化けの皮
壁に備え付けられたスイッチで照らされた部屋に窓はなく、艶あるカットがなされた床には、逆さまになった自分の姿が投影されている。殺風景なインテリアに目が行かないのは、一昨日から出会い始めた見目麗しき同僚が次々に入室し、いかにも金持ちが持っていそうなちゃちなレプリカ像よりもよほど華やかな彩りを添えているからだ。
「わお、大集合じゃん」
「……王の、おでむかえ……だから……」
特別、と付け足して応えたのは、全員が身に纏っている一式を整えた、少年か少女か読めない蘭だった。品の良いスーツに黒のリボンタイを合わせており、ワイシャツの白い布地が、それと同じ色の頭髪や、透き通る緑の眼を引き立てていた。
「変わったあだ名っスね。ハナブサ? サンは」
「順を追って説明しよう」
会話を引き継いだ東堂に勧められた椅子へ、センセと並んで腰掛ける。閉じた扉は切れ目を消す造りらしく、どちらが上座か下座か分からない。
「最近、説明ばーっかされてる気が……」
「堪えてもらうしかないなあ。何事も、説明書を読んでからでないと、後々うまくないことが起きるからね」
文句を垂れたオレを物言いたげに見る横からの目線にうっかり誘われないように、東堂の方だけにじっと身体の向きを据える。衆人の中、こっくりお説教を喰らうなんてのはほとほと御免だ。
「まず、彼女の疑問。ぼくらの定義する、獄卒、とは」
視界の端で狐塚が気さくなピースを寄越している。これは、昨日のボロ屋への突入の折、「獄卒の看板借りなのに本物っぽい」といった疑問を、やんわりと保留にさせられていた議題だ。
「二人は、地獄は本当にあると思うかい」
疑問に対応した明瞭な返答が、一問一答方式で与えられると思っていただけに、予想外な方面からの認識の深掘りに二人は窮した。
「さあ、考えたことも……」
「んん、……地獄に落ちろ! とかは言うけど、なぁ」
当惑した声音の先生に続けて返せば、変わらない様子の美青年が肯定の相槌を打つ。各々に湯呑の緑茶を配っているのは柊だ。骨太な手だが、扱う手付きはやはり医者らしく、置く音ひとつ、ピアノの鍵盤を慎重に押し込んだ時ほども立てない。
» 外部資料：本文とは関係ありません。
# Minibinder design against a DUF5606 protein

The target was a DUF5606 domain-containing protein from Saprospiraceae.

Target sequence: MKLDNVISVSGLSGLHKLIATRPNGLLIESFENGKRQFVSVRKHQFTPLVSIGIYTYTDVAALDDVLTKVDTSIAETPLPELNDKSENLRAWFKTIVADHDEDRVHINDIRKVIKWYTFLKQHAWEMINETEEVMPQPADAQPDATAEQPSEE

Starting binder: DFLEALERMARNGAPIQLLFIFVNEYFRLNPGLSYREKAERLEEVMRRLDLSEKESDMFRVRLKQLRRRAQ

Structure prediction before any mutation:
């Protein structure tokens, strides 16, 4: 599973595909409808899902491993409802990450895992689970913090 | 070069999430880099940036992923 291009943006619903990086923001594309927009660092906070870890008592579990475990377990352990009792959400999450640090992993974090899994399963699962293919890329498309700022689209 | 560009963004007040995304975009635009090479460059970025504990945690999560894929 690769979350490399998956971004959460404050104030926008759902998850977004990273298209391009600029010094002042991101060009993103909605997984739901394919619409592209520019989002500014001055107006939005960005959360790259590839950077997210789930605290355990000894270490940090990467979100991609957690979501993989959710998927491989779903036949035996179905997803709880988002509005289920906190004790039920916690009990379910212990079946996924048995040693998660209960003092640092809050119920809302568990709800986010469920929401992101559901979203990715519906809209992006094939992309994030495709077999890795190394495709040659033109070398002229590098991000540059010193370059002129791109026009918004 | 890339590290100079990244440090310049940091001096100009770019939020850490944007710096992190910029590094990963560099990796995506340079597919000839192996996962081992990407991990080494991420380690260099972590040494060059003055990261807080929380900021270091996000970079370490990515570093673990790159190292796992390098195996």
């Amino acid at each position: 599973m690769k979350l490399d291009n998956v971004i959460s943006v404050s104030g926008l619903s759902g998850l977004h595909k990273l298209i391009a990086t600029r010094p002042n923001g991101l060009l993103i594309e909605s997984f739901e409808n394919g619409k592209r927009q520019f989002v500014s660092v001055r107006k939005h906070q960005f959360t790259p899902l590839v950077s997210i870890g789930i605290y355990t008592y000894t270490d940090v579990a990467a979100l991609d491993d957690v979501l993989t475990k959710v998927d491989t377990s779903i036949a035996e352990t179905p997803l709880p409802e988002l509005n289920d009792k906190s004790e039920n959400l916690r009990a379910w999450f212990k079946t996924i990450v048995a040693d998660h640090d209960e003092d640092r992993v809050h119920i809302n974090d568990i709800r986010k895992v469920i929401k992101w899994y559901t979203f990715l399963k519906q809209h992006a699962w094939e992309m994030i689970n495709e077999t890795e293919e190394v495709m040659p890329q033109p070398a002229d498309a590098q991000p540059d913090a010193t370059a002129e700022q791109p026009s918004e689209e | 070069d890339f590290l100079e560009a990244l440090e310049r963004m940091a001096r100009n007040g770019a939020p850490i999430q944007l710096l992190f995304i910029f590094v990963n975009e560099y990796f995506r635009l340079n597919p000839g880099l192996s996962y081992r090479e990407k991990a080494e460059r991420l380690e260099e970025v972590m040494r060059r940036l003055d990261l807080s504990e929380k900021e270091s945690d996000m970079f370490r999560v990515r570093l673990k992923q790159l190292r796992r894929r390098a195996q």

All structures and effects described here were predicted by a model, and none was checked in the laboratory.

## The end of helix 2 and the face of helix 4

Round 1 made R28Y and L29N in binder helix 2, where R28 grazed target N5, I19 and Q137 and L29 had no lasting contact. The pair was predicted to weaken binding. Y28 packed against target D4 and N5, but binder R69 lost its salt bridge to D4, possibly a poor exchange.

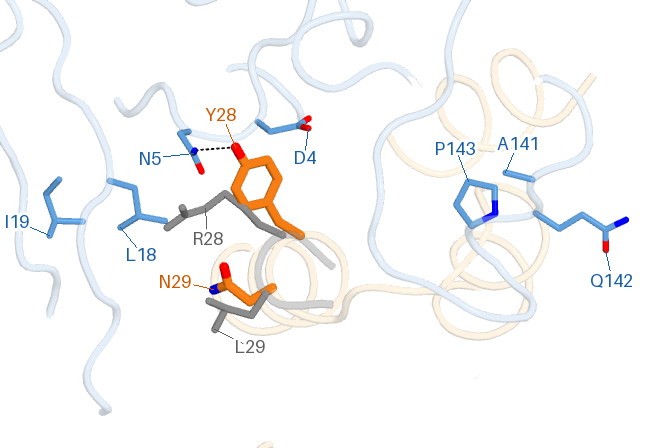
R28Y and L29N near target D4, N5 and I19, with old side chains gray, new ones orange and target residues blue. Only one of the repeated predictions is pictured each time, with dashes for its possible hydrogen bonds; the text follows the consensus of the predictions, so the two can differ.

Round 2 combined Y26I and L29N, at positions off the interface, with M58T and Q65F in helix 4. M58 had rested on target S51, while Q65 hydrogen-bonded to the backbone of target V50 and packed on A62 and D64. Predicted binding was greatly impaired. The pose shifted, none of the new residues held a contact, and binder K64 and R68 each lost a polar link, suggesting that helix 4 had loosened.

「地獄という概念は、言葉や存在は色濃く残っているけれど、いざ信じているか? と問われれば、人々は返答に困る……そういう世界になった。けれど、断固として、はっきりと信じていない、という人は、極々僅かだ。これは、真実云々より、きみたちの血に刻まれている信仰故に、考える前に馴染んでいるからさ」彼は継ぎ足す。「かつて、地獄に紫式部と呼ばれる女性が落ちた時は、全国各地で書経の運動が起きた。物語で人を惑わせた罰を背負った女を救わんがため――加えて、数々の物語に登場した地獄は、本当に存在するという前提の下に描かれ、地獄の罰から逃れるために人は行動を慎しみもした」
「ヘエ、信心深いことで」
「結果として、言動を戒める理由になっていたわけなんだよ」
「……罰を受けたくないがため、か……」
「当然、自ずからが理想だけど。それはとても、とても難しい」
外を臨む透明な窓がない部屋では、十分に高いはずの天井も、低く、重苦しく感じる。厳かという表現の範疇だろうか。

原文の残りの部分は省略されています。